The trials used a sterile and pure AFB target odour to train and test the dogs. This pure odour is an important point of difference. It means the dogs were trained to only detect the actual AFB bacteria.

Pete explains that pure odours present interesting challenges. “When we smell a roast cooking, we smell Sunday dinner, whereas a dog breaks everything down and can smell the meat, the fat, the carrots, the potatoes, the roasting pan.” This meant an initial training phase had to involve desensitising the dogs to odours associated with the AFB target odour delivery that wouldn’t be encountered in beehives – for example, the flask and saline solution it came in.

Project phases

Pete started with four dogs he identified as having the drive and disposition for the work at hand. “It’s all about their play and prey drive,” he says. Alongside his standard training room, Pete set up a cleanroom with a multi-bucket carousel for the volatile organic compounds – the odour samples. The cleanroom enables testing without contamination odour issues and was used for the trials in the final phase.
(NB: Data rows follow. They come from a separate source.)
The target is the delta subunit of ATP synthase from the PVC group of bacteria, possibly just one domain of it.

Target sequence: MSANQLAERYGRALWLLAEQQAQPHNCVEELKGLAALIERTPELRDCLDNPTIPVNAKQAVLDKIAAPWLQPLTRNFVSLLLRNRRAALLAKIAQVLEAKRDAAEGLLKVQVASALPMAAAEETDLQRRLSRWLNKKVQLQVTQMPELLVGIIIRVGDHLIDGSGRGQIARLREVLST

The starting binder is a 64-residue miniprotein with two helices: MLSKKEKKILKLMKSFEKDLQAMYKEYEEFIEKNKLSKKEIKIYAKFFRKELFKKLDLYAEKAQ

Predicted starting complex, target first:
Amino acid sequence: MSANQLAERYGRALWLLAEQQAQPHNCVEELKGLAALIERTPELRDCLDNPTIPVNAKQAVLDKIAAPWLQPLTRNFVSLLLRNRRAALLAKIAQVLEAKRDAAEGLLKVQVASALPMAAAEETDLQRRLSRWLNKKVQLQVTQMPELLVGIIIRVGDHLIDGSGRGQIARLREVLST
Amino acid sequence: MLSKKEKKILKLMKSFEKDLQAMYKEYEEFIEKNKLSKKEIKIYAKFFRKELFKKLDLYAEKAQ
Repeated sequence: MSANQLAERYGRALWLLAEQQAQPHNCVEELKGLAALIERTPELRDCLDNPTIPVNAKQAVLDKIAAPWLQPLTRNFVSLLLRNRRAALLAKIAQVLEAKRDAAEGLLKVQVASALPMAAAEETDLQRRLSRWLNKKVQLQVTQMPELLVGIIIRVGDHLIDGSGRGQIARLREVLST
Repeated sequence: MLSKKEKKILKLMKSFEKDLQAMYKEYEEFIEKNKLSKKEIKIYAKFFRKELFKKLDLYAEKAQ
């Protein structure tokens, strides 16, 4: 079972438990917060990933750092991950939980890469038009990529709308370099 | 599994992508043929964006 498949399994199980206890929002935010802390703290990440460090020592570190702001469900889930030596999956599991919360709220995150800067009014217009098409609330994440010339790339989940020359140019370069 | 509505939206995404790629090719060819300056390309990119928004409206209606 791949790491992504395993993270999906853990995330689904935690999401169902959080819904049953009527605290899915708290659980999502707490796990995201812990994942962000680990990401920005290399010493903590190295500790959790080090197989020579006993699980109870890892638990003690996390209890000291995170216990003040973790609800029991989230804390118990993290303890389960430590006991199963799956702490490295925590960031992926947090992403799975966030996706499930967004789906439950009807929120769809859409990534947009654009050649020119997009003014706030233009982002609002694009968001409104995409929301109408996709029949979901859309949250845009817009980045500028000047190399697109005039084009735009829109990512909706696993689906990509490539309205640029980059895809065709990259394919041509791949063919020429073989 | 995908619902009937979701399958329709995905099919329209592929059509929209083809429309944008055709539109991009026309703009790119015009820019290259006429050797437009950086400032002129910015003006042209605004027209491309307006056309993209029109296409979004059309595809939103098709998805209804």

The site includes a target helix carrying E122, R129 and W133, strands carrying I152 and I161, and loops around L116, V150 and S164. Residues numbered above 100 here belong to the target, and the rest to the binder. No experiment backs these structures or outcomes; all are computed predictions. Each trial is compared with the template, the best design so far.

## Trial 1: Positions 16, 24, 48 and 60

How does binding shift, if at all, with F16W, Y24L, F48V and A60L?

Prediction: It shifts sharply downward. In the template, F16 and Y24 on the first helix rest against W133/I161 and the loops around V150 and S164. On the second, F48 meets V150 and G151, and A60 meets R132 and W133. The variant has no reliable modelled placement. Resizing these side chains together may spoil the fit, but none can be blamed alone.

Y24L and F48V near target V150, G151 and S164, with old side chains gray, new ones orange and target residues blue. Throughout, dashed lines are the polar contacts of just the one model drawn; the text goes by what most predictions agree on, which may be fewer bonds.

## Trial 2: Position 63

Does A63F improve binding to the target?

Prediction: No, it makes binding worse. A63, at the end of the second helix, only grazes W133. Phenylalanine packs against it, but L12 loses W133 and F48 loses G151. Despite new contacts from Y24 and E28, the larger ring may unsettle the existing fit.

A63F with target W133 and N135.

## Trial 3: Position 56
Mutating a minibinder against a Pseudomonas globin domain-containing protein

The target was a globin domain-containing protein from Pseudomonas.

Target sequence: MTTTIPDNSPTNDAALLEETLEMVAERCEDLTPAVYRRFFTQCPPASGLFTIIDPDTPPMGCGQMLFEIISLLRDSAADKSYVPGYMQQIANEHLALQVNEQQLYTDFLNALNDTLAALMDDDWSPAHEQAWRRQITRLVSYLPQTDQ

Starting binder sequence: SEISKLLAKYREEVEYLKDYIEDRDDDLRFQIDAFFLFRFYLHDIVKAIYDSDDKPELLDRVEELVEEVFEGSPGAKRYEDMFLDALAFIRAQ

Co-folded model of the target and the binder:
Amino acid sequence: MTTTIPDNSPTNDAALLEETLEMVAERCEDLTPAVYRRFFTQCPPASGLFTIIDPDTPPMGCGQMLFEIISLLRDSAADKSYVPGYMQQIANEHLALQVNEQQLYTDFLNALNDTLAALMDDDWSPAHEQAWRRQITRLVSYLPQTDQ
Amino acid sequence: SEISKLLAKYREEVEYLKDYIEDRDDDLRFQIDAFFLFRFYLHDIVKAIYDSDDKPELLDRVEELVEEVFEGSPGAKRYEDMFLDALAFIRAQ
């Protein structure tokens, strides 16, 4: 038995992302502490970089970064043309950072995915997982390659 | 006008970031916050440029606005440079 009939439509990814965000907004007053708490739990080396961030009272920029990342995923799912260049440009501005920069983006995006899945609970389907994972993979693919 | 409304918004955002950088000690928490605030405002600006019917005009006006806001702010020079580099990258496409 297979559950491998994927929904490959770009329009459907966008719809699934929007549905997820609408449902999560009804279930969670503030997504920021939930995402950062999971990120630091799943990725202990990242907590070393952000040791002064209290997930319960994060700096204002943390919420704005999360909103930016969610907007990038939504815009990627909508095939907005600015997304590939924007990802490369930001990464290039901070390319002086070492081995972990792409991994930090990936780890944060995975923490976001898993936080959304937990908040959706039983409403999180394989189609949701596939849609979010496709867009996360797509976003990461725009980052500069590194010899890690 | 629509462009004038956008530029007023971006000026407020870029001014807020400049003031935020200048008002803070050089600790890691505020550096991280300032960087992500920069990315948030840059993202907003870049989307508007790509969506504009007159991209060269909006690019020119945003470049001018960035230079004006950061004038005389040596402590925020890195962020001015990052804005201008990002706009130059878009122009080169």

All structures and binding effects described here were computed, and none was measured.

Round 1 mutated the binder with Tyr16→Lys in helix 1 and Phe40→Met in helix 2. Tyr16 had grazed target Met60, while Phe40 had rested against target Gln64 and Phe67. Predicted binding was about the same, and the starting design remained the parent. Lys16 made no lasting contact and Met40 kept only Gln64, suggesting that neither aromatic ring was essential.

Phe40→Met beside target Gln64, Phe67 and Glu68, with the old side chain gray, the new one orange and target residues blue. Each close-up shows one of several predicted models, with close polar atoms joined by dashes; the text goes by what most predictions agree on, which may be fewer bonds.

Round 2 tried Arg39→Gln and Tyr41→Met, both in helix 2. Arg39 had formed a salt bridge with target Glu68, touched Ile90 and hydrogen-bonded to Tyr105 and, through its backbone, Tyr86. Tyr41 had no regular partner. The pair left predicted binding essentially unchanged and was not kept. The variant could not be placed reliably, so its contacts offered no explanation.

Pete started with training the dogs to systematically check for scents in a series of boxes in his standard training room, and in the second phase, he selected the two best dogs to continue with the AFB samples in the cleanroom.

Final testing trials were conducted so that both Pete and the dogs did not know where the sample was within the carousel. Dog trainers can unconsciously signal to their dogs where a sample is, so blind testing is vital. All trials were recorded with a CCTV set-up.

Both dogs achieved a perfect score in the final trials, which suggests the dogs could indeed recognise an odour from P. larvae spore samples. Dr Neroli Thomson says, “For each dog, the probability of this result occurring by chance alone is very small – less than 0.1%.”

The next step will be trials involving real hives on location in the beekeeping industry.